--- Activity ---
Restate word for word the lines below from the one that has "User: Suppose CDR3" through the one that has "User: And G", keeping both and dropping all pictures.

--- Stored entries ---
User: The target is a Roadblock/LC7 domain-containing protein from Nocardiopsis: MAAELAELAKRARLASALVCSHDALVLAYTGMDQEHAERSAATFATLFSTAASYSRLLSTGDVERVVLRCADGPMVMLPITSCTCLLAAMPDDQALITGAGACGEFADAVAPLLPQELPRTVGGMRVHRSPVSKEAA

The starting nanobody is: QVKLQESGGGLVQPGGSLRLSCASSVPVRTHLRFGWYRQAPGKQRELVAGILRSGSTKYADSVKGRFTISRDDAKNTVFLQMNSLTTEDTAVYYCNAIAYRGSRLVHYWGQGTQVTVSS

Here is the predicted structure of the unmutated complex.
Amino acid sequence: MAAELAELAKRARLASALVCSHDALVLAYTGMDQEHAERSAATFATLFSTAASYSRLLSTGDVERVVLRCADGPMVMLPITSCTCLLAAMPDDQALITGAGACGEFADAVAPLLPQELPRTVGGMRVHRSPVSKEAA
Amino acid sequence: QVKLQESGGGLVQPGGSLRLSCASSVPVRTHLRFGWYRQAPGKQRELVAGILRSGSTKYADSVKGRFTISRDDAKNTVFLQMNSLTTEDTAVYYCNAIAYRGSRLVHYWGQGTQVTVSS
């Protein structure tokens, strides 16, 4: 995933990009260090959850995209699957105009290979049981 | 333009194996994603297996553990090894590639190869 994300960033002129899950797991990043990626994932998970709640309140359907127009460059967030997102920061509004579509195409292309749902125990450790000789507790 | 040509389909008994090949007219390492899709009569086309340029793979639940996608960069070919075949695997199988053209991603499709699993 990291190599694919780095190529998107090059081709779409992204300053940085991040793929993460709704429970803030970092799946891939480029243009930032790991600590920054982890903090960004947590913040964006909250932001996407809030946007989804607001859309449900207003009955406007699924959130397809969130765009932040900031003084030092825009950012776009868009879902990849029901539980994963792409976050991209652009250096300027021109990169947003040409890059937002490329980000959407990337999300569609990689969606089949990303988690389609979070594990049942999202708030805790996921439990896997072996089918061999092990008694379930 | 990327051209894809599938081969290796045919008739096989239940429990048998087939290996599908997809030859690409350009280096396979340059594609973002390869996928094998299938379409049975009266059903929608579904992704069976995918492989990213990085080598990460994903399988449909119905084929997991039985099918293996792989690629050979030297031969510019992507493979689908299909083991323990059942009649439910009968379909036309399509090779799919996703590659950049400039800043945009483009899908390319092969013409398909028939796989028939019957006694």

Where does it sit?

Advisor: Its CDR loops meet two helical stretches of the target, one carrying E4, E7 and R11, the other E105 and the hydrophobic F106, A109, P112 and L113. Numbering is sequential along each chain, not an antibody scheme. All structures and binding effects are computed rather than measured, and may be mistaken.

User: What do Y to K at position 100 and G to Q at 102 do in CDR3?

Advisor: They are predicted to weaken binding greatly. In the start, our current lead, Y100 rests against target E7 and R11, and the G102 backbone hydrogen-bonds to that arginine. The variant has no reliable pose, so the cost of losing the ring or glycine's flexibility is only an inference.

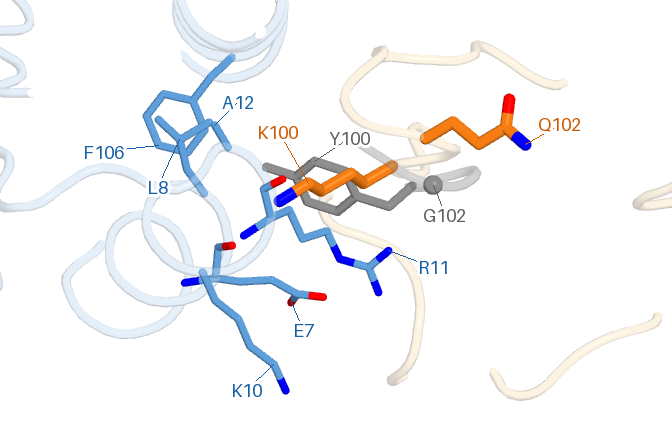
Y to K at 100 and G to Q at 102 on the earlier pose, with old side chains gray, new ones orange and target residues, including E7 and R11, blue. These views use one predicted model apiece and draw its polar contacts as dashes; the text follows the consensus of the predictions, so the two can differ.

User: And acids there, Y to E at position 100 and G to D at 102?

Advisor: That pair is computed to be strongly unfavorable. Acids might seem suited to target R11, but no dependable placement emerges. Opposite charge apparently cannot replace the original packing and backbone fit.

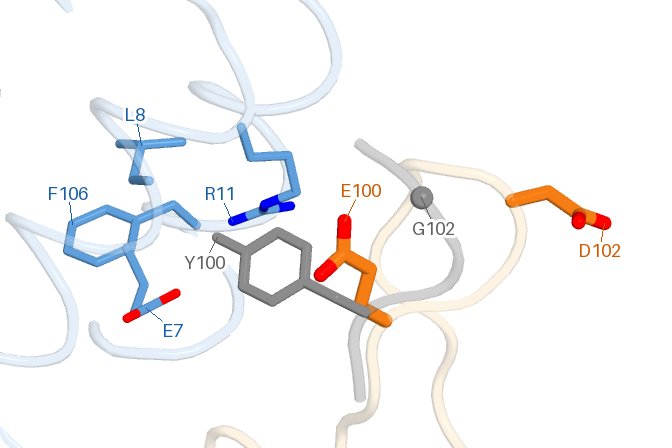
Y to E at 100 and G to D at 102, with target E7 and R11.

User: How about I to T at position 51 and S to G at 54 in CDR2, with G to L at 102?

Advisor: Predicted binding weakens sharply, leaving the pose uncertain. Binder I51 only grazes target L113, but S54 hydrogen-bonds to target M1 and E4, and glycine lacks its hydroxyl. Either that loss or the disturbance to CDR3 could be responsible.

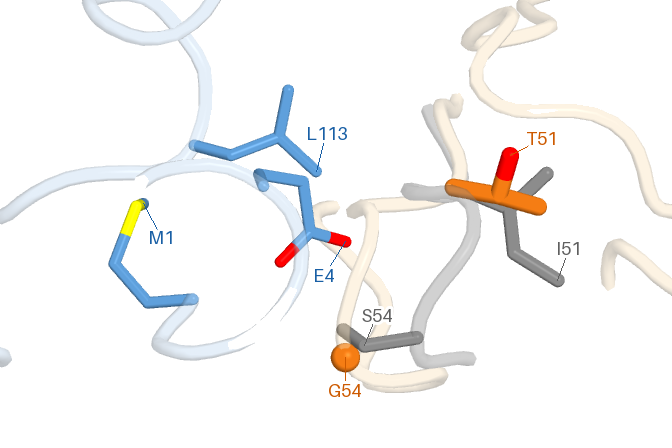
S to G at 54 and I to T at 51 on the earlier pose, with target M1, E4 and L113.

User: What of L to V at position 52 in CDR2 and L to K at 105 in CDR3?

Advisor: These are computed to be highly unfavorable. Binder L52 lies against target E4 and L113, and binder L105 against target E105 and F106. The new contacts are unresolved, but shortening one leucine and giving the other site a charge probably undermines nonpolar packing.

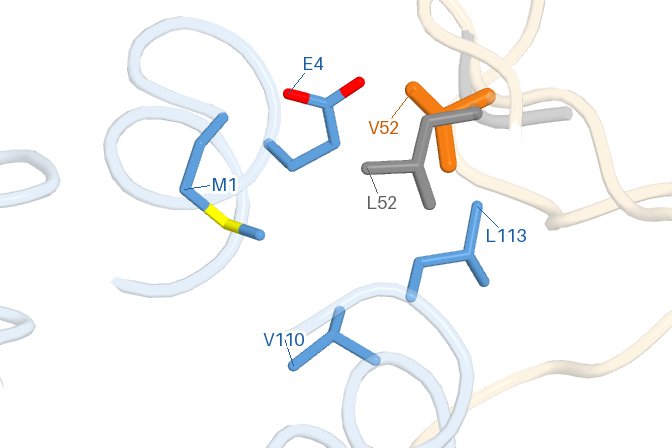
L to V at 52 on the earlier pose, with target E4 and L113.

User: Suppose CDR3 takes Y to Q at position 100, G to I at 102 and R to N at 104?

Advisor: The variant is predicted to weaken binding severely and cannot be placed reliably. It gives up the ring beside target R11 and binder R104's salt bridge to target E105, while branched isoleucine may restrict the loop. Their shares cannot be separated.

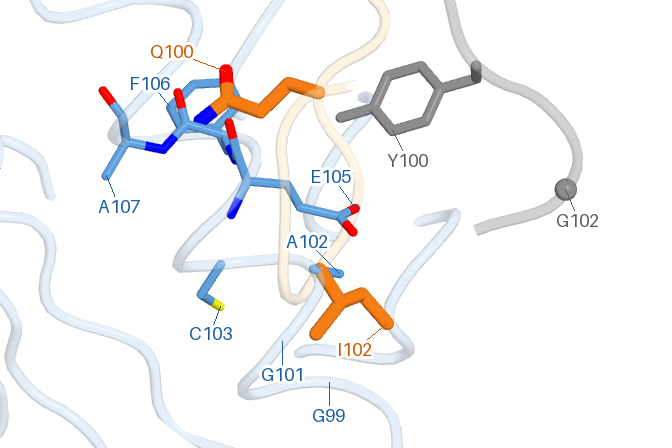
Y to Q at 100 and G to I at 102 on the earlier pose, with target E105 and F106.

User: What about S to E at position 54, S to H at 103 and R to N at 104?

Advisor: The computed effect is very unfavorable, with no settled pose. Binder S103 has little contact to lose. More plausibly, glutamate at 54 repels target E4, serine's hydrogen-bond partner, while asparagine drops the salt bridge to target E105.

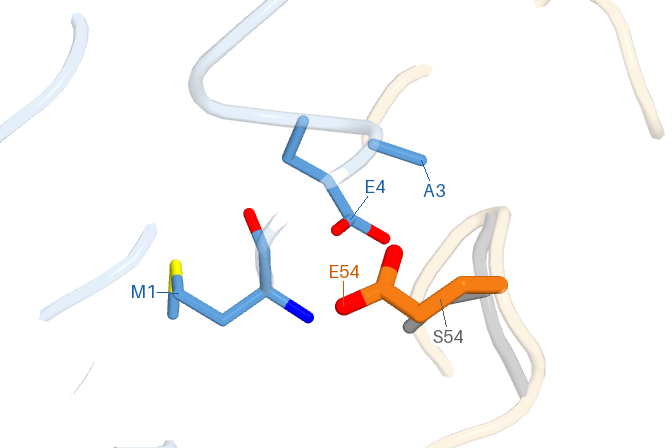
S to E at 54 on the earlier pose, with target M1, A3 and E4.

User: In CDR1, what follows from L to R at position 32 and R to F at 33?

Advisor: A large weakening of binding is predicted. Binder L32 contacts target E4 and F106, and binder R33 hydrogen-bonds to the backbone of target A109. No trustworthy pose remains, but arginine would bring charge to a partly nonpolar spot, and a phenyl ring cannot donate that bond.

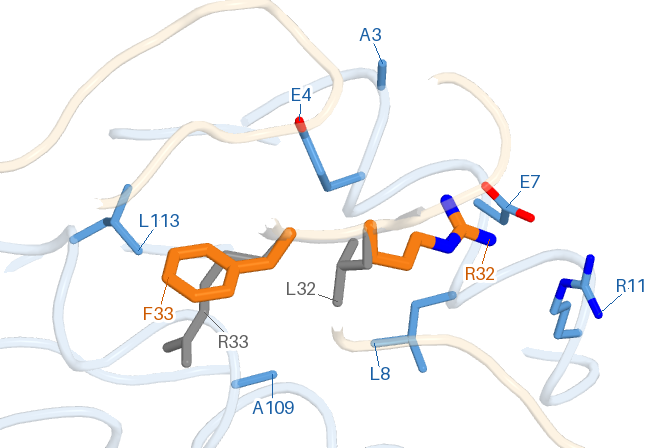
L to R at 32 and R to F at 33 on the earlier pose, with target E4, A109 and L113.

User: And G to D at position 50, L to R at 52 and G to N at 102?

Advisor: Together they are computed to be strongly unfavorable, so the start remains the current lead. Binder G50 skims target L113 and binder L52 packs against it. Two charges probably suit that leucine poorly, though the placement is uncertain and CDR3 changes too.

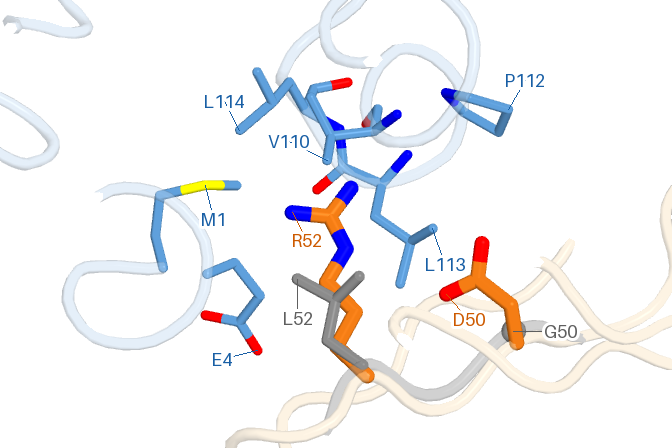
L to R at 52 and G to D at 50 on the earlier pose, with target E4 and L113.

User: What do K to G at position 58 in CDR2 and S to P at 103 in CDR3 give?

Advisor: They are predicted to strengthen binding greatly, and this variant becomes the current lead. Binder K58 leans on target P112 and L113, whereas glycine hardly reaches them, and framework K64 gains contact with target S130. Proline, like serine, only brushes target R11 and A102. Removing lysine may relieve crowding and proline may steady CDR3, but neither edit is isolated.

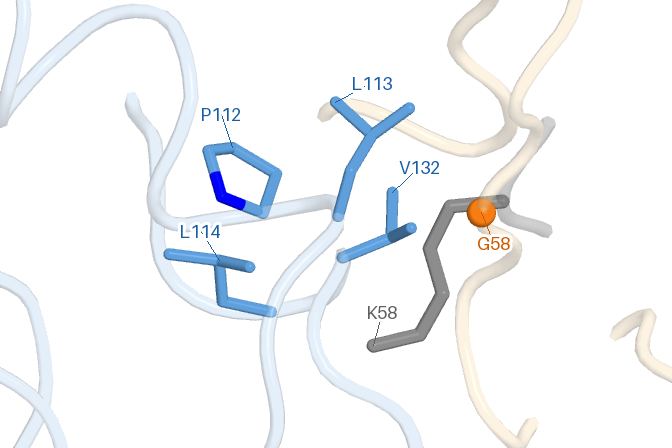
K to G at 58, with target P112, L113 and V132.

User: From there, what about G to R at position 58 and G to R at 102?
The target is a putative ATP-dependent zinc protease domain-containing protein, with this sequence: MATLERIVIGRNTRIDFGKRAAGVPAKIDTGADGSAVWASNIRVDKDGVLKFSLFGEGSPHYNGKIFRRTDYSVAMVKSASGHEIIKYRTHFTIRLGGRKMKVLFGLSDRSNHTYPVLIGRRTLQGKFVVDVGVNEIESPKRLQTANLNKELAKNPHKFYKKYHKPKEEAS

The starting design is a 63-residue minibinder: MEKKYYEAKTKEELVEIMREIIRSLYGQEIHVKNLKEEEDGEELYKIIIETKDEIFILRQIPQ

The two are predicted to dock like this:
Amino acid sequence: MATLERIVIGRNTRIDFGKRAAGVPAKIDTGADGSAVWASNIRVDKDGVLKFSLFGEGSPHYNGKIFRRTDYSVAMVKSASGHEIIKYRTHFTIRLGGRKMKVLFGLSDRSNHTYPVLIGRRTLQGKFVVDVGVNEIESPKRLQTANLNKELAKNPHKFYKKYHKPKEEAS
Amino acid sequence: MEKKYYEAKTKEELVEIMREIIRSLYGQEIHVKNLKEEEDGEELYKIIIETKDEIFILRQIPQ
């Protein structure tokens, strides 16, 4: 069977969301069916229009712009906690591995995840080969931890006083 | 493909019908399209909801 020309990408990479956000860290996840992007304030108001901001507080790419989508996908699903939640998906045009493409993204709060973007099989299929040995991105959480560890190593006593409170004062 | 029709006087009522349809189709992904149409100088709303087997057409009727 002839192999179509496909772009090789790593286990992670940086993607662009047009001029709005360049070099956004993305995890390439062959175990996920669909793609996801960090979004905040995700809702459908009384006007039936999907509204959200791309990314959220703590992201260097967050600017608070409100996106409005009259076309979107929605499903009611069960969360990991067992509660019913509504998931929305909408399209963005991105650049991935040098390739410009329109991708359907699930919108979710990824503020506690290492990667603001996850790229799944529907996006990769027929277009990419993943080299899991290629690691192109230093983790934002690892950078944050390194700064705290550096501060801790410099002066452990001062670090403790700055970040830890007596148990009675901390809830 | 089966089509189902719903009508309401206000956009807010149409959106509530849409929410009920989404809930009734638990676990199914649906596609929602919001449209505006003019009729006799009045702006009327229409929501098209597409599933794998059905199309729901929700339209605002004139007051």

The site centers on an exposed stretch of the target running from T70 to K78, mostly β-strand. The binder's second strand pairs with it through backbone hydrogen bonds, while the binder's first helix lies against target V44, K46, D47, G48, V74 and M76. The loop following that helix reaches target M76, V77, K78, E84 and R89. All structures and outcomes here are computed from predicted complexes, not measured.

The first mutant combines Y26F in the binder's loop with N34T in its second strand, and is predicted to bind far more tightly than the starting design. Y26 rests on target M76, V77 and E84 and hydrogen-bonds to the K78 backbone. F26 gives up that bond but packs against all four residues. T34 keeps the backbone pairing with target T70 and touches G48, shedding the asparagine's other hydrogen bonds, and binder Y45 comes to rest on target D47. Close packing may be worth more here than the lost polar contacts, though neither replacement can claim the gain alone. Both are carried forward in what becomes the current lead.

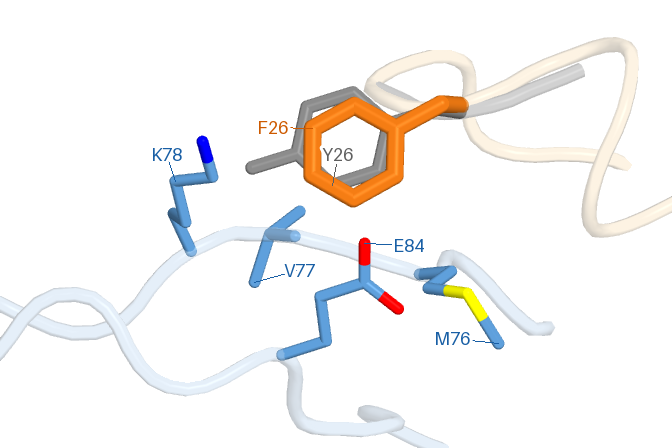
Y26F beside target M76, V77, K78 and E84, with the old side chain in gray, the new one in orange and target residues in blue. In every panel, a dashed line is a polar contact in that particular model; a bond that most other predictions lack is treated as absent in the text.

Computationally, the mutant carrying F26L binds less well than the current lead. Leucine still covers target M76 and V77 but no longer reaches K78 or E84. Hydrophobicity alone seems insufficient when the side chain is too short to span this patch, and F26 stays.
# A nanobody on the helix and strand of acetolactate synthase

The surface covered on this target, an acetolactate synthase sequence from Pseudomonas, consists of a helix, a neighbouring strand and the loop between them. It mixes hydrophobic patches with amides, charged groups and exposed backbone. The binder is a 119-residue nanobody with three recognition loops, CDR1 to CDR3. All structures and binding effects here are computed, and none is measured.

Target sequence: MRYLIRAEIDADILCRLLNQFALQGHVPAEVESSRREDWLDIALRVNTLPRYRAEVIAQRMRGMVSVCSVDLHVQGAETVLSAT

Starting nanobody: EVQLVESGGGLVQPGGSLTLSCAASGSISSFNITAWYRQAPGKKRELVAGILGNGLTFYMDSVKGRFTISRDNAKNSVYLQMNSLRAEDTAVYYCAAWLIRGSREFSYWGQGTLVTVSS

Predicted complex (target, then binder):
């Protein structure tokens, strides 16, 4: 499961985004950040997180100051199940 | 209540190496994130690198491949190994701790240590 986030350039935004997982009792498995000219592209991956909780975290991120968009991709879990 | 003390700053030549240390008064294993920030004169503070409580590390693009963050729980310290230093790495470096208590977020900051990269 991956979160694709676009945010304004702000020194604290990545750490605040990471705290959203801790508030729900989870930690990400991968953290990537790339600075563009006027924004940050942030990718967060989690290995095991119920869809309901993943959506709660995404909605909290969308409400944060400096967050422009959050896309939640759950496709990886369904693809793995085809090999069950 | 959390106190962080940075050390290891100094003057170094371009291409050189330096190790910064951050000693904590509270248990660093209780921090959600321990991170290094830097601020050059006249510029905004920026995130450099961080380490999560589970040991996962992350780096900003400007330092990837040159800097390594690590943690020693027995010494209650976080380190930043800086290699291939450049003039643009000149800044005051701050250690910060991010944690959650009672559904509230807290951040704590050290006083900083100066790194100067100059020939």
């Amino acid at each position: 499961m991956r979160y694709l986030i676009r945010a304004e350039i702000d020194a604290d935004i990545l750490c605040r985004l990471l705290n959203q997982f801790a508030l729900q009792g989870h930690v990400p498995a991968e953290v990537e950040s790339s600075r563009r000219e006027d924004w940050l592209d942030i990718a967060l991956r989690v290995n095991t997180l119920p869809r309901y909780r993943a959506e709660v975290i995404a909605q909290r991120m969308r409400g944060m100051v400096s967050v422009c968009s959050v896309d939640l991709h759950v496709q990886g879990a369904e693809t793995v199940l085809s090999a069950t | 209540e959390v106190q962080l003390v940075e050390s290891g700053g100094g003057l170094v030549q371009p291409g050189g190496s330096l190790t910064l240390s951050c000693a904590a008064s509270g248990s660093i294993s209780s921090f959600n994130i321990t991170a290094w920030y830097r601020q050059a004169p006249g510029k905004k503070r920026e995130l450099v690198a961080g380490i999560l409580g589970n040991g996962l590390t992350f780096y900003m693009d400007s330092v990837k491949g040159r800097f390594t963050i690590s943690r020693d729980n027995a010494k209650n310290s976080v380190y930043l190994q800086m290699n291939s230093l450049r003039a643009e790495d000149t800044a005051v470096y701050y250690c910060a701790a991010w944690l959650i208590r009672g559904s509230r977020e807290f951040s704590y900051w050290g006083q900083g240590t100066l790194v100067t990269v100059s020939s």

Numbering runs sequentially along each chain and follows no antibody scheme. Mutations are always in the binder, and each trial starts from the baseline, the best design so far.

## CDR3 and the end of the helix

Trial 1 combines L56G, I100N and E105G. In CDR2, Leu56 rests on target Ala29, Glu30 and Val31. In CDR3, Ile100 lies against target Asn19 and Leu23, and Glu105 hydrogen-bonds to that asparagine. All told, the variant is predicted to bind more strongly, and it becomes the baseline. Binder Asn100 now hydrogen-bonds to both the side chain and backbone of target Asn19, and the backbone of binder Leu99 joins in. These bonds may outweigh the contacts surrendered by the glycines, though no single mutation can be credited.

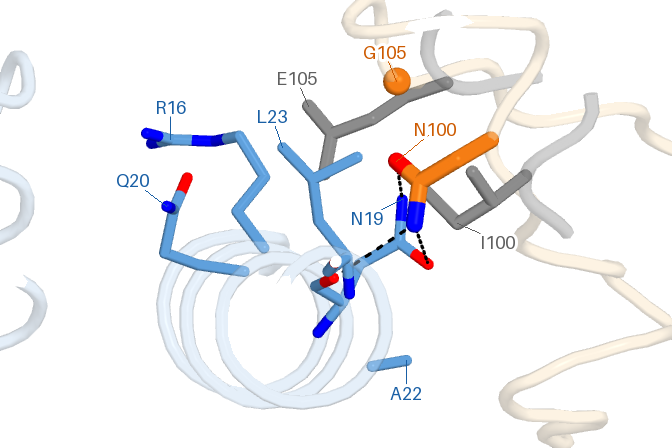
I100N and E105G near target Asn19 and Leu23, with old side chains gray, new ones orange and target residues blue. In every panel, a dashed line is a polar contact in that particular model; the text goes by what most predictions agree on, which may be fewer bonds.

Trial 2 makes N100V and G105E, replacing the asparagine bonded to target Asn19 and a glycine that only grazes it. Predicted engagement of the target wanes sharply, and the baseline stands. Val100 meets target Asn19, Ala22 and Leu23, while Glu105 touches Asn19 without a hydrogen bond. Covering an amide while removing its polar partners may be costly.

--- Final answer ---
User: Suppose CDR3 takes Y to Q at position 100, G to I at 102 and R to N at 104?

Advisor: The variant is predicted to weaken binding severely and cannot be placed reliably. It gives up the ring beside target R11 and binder R104's salt bridge to target E105, while branched isoleucine may restrict the loop. Their shares cannot be separated.

Y to Q at 100 and G to I at 102 on the earlier pose, with target E105 and F106.

User: What about S to E at position 54, S to H at 103 and R to N at 104?

Advisor: The computed effect is very unfavorable, with no settled pose. Binder S103 has little contact to lose. More plausibly, glutamate at 54 repels target E4, serine's hydrogen-bond partner, while asparagine drops the salt bridge to target E105.

S to E at 54 on the earlier pose, with target M1, A3 and E4.

User: In CDR1, what follows from L to R at position 32 and R to F at 33?

Advisor: A large weakening of binding is predicted. Binder L32 contacts target E4 and F106, and binder R33 hydrogen-bonds to the backbone of target A109. No trustworthy pose remains, but arginine would bring charge to a partly nonpolar spot, and a phenyl ring cannot donate that bond.

L to R at 32 and R to F at 33 on the earlier pose, with target E4, A109 and L113.

User: And G to D at position 50, L to R at 52 and G to N at 102?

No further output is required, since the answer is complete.